Breakfast, lunch, dinner and restaurants
Martha McGinn
The Lizzie Borden room is $225 +tx for two people. The room can also be combined with the Emma Borden room as a suite for up to four people for $425 and all overnight stays include a evening tour of the house and full breakfast. And yes, you can rent the entire house for $1500 and bring up to 20 people!
On this parcel was the estate home of the former John C. Borden, who had died in 1833. Borden had built what can only be described as the most colossal mansion ever erected in Fall River .
The Borden home, which continues to be a mainstay of historical documentaries and paranormal reality shows, is open to the public as a bed and breakfast and museum. Daily tours are given of the house and a gift shop is on site.

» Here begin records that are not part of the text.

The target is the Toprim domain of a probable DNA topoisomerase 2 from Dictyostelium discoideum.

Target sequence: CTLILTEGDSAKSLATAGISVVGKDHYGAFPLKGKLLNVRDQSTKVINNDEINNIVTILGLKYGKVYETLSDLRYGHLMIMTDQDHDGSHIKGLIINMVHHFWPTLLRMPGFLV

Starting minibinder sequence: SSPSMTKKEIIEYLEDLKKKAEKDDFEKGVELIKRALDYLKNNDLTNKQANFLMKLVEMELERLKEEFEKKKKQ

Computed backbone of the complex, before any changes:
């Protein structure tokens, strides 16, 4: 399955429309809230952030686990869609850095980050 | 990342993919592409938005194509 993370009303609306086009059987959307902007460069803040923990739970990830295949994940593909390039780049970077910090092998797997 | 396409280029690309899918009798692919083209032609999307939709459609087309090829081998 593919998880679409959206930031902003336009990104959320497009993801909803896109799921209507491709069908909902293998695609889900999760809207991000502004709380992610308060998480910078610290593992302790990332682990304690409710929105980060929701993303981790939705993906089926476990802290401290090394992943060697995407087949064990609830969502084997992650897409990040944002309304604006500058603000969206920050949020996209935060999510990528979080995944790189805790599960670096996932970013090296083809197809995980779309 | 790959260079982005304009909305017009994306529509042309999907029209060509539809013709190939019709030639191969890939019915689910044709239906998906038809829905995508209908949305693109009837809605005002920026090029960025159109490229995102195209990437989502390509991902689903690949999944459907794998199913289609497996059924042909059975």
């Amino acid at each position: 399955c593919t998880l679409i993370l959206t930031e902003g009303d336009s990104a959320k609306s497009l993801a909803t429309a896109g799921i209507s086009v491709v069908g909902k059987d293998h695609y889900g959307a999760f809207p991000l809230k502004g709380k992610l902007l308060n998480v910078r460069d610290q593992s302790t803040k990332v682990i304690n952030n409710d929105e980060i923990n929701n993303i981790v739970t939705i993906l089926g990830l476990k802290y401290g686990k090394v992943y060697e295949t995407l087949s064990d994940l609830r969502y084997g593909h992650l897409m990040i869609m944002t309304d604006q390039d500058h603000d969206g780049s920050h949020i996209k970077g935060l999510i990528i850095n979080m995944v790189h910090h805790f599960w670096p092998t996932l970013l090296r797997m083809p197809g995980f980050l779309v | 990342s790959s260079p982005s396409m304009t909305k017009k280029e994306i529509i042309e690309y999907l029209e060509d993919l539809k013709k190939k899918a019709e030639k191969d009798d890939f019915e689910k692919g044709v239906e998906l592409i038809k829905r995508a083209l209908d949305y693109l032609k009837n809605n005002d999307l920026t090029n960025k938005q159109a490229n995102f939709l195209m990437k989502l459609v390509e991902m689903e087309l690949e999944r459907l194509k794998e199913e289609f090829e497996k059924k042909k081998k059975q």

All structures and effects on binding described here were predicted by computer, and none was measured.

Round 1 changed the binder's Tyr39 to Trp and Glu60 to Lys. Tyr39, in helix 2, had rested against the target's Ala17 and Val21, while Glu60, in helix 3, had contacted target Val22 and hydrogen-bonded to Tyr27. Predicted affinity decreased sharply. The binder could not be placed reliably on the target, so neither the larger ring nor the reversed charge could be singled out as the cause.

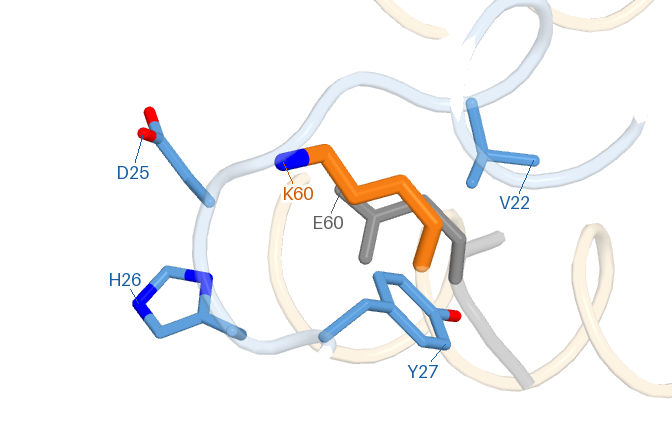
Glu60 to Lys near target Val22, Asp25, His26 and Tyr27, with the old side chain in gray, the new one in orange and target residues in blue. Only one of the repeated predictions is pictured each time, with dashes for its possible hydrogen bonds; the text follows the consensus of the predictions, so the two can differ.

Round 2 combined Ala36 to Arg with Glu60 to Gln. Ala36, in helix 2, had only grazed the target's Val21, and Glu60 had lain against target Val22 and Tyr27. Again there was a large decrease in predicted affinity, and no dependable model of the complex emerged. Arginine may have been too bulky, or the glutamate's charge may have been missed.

With her sister Emma 15 miles away on vacation, Lizzie and Bridget Sullivan were the only ones left at home with Abby after Andrew left on his morning business rounds. Lizzie was arrested on August 11, one week after the murders. The judge sent Lizzie to the county jail.
“With the despised Andrew and Abby out of the way, Lizzie and Emma stood to inherit an estate which, adjusted for inflation, was worth around seven million dollars,” Eddy writes. Money and independence in one fell stroke, or actually about 30 strokes in total, as the coroner found.
Emma Lenora Borden , born March 1, 1851 was older sister to Lizzie Borden . Unlike Lizzie, Emma knew her mother. The gender may have been a disappointment to 38 year old Andrew, but surely Sarah and Emma were thrilled and delighted with baby Lizzie Andrew.
Lizzie died in June 1927, at age 66. Emma died a little more than a week later. Today, the Borden family home on Second Street is a popular bed and breakfast, where those brave enough can spend the night at the scene of the one most famous — and officially unsolved — murders in American history.
“ Lizzie Borden took an ax ,” the ditty goes, “and gave her mother 40 whacks. And when she saw what she had done, she gave her father 41.” In fact, Lizzie’s stepmother was struck perhaps 20 times , while her father was struck just ten times .
It was at home at 92 Second St. that Lizzie’s father and stepmother, Andrew and Abby Borden, were bludgeoned with a hatchet on Aug. 4, 1892. Lizzie was the only suspect in a murder case that became national news.
Neither Lizzie nor Emma Borden ever married . Lizzie graduated from a public high school in Fall River, and became involved with a variety of organizations consistent with the image expected of a young woman from a well-off family in a small New England city.
Lizzie Borden
66 years (1860–1927)
Oak Grove Cemetery, Fall River, Massachusetts, United States
Lizzie Borden, in full Lizzie Andrew Borden , (born July 19, 1860, Fall River, Massachusetts, U.S.—died June 1, 1927, Fall River), American woman suspected of murdering her stepmother and father in 1892; her trial became a national sensation in the United States.